[Stored data]
= = = = =

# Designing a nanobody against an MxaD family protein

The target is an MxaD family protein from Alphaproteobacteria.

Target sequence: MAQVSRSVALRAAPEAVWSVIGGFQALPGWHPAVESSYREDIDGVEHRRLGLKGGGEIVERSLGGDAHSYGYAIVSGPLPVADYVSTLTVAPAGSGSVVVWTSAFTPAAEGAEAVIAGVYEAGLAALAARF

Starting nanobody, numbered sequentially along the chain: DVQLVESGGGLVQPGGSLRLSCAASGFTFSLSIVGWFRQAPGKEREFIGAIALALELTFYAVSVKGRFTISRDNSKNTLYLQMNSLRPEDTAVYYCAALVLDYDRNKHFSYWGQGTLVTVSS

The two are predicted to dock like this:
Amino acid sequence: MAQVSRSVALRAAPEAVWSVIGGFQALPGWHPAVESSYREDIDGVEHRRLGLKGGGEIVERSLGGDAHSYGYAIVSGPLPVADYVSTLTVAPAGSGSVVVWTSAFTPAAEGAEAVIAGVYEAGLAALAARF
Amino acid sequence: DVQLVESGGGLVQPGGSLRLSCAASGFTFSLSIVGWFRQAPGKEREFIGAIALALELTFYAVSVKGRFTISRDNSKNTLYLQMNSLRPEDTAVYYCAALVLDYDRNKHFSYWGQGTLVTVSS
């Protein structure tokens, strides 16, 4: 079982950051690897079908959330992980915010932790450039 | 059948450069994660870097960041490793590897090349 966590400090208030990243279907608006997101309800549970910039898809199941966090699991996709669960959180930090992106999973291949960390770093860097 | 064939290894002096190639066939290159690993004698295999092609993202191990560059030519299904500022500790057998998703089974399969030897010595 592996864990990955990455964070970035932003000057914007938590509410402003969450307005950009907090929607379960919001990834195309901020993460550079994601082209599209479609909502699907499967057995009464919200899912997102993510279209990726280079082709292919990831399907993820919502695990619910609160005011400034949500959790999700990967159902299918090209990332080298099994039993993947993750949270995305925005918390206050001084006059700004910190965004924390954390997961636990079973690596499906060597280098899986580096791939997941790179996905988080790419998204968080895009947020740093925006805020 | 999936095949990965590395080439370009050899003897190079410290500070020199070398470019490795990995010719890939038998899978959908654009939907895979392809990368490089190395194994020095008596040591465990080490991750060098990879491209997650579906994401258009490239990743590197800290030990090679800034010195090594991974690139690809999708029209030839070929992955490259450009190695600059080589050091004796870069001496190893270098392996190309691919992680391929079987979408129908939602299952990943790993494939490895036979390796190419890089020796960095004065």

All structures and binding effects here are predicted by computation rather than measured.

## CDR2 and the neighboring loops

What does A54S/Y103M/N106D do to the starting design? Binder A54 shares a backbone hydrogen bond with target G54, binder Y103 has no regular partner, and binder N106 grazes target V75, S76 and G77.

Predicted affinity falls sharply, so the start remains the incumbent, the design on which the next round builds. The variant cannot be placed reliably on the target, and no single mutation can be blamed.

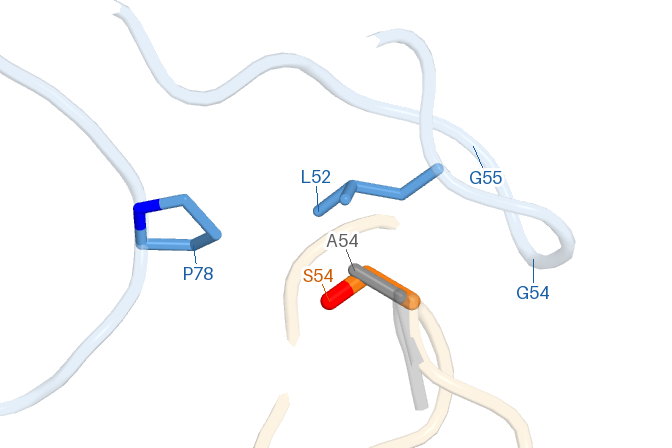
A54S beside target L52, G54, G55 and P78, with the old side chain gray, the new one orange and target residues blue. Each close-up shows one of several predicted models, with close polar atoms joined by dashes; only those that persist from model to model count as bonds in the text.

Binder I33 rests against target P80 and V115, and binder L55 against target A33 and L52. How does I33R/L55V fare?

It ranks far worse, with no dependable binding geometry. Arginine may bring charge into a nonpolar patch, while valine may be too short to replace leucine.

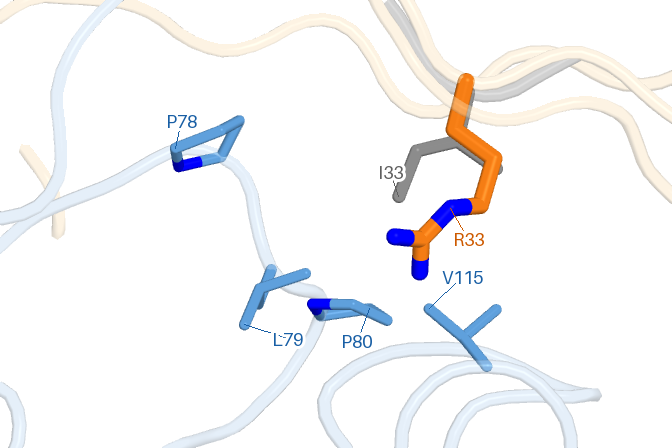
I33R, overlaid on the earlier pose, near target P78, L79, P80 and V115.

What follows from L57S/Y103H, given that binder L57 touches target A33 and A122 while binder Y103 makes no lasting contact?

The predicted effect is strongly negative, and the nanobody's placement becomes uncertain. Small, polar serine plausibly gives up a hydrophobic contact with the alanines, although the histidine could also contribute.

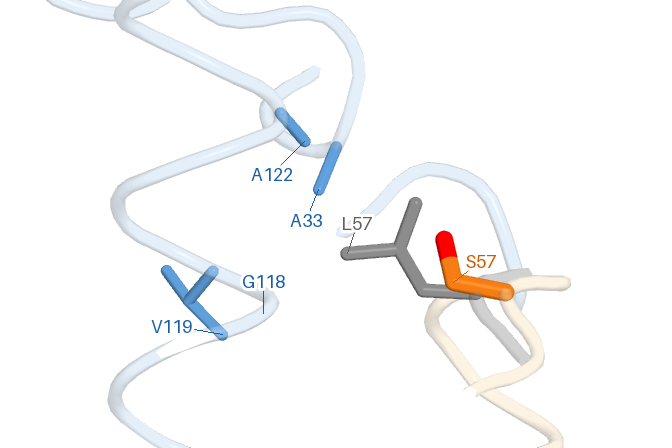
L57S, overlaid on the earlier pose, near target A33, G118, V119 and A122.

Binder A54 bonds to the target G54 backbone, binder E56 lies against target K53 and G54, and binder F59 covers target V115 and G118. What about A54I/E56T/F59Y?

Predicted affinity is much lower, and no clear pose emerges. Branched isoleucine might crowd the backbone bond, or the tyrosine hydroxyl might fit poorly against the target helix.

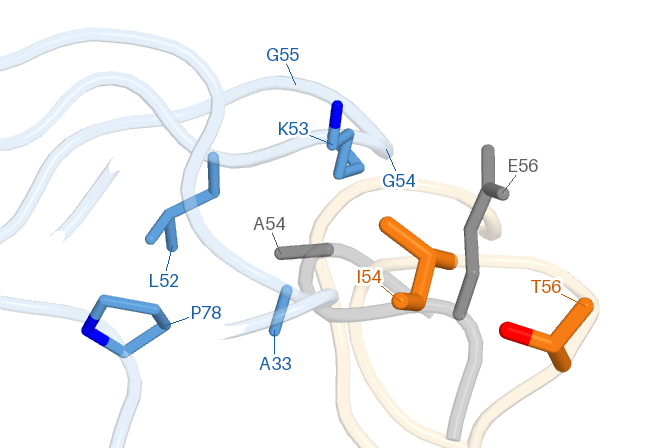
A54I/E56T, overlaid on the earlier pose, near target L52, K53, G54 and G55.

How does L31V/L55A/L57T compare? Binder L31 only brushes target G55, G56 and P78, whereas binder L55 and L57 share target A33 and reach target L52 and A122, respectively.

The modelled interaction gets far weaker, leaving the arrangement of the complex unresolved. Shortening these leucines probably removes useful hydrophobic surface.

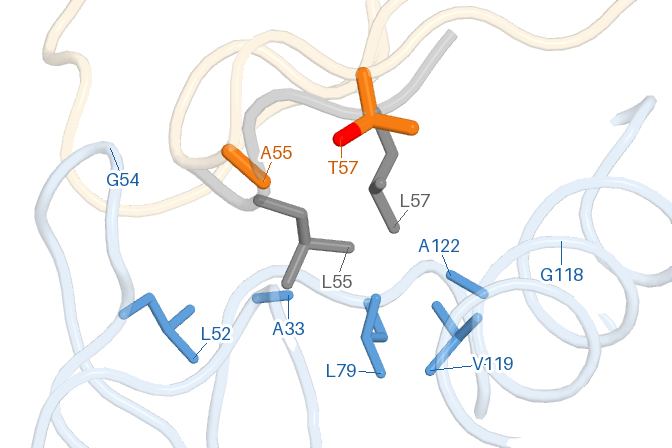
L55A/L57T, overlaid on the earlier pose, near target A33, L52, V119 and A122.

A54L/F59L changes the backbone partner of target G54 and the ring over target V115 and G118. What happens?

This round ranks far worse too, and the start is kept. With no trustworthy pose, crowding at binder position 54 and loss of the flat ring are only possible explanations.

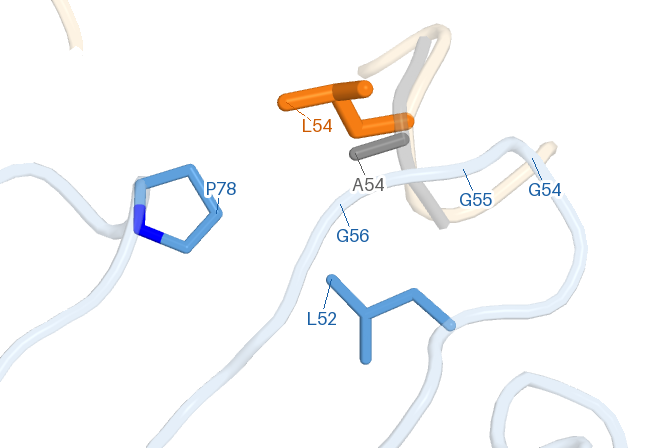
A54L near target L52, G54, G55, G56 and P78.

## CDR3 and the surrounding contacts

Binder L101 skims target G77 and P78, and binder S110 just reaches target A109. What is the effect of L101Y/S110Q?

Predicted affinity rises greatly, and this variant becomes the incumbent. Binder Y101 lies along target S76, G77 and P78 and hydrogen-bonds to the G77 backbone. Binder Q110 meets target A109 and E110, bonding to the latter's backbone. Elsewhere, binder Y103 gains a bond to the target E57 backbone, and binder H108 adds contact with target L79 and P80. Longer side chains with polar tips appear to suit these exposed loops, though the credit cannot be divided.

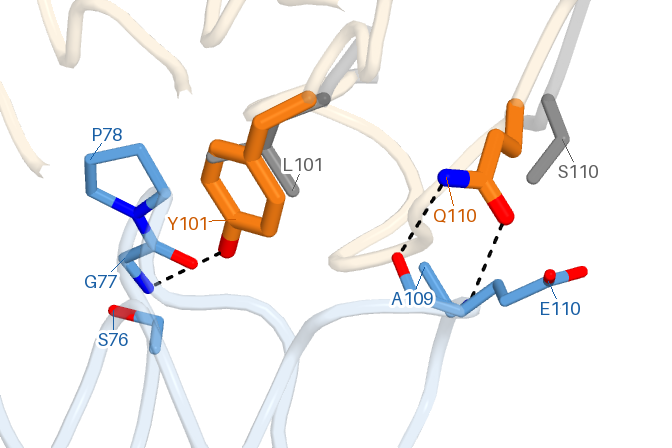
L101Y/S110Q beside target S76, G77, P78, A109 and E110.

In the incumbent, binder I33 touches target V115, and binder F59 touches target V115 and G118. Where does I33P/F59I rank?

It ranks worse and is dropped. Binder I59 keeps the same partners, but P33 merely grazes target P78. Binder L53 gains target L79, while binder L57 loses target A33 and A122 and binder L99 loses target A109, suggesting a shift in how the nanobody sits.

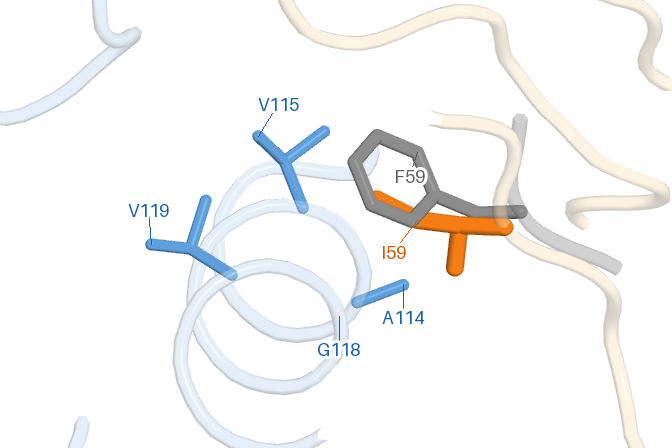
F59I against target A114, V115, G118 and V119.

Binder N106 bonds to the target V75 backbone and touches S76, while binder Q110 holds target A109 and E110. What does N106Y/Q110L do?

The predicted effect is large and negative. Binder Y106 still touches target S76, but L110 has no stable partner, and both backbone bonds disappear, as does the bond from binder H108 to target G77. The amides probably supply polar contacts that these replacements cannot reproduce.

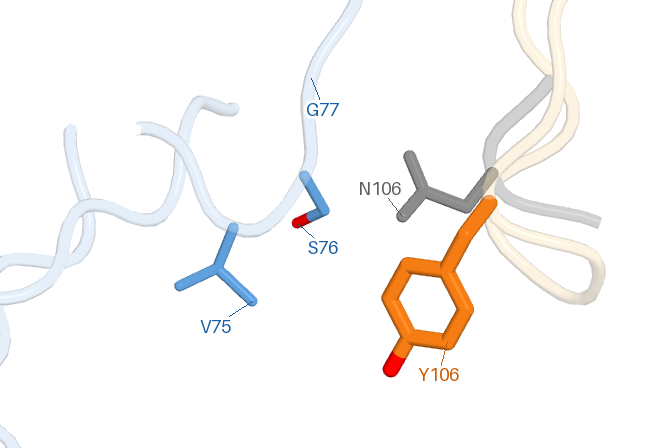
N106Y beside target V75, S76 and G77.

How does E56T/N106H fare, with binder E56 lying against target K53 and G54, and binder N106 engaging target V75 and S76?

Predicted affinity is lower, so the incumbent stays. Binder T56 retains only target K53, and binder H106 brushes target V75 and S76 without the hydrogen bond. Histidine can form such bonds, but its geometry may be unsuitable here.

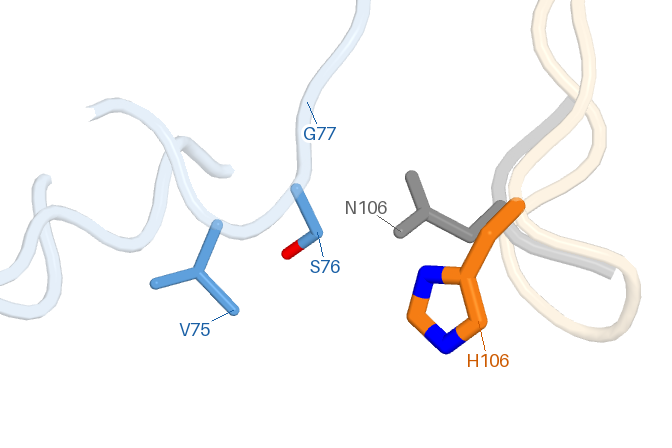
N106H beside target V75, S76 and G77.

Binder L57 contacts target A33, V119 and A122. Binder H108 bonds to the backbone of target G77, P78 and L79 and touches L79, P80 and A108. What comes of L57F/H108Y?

= = = = =

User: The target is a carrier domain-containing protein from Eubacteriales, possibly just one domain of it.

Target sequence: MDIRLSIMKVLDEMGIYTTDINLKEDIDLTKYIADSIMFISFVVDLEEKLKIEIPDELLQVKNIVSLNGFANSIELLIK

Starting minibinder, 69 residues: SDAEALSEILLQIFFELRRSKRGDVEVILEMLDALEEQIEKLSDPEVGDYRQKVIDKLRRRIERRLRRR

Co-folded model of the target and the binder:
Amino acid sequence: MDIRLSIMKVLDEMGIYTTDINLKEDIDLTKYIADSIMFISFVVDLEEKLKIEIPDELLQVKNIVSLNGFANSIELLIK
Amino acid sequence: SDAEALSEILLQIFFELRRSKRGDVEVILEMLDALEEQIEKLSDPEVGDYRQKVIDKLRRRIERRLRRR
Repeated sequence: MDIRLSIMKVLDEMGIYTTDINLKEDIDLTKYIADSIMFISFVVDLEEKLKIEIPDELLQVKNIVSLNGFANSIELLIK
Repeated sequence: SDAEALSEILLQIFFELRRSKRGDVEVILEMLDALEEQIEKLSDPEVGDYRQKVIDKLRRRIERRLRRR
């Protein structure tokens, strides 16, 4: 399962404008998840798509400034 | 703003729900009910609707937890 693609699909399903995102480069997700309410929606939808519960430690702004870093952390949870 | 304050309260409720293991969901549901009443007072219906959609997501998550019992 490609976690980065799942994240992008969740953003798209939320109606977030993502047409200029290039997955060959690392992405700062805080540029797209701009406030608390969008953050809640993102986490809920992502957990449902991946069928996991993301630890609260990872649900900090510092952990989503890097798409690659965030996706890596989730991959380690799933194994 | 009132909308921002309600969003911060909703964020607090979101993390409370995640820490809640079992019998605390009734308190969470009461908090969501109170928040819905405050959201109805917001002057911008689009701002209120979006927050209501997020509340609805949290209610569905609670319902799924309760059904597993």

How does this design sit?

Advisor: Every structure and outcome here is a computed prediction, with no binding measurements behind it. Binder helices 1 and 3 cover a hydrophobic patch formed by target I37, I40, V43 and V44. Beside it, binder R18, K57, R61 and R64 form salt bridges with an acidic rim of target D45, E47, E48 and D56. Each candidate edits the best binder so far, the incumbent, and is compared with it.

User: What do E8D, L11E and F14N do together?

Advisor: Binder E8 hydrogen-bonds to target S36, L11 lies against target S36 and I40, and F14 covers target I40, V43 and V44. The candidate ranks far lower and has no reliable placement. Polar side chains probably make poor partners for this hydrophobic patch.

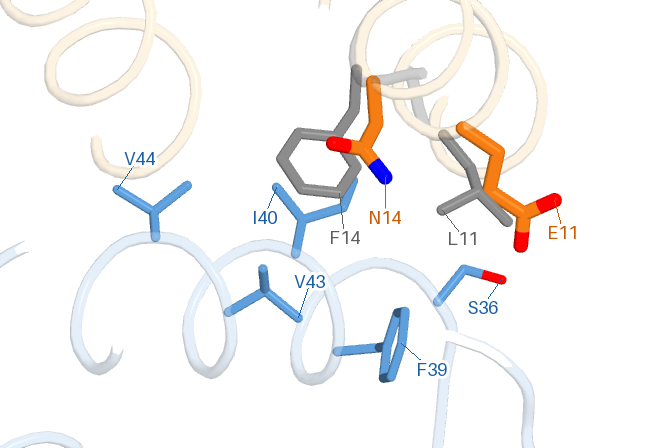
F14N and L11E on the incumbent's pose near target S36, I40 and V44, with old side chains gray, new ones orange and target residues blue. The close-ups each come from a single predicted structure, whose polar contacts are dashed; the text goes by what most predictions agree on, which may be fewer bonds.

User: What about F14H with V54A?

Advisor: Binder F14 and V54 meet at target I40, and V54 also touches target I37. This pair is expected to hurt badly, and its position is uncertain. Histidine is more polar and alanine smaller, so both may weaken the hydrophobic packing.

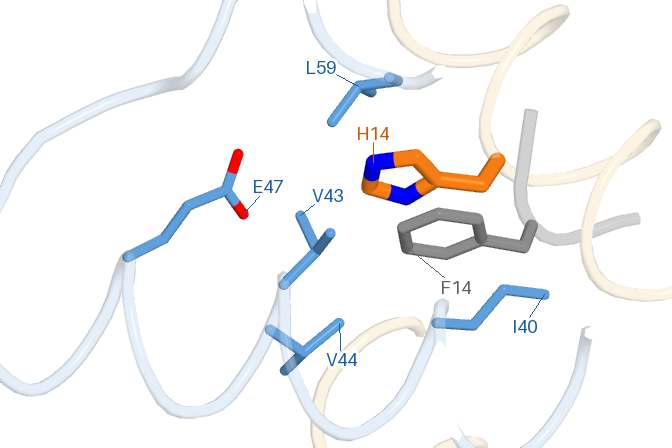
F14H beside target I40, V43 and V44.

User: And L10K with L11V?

= = = = =

Your task
Set down, unchanged, only those lines above that fall between the line with "N106H beside target V75, S76 and G77." and the line with "Binder L57 contacts", the two end lines included.

Answer space
N106H beside target V75, S76 and G77.

Binder L57 contacts target A33, V119 and A122. Binder H108 bonds to the backbone of target G77, P78 and L79 and touches L79, P80 and A108. What comes of L57F/H108Y?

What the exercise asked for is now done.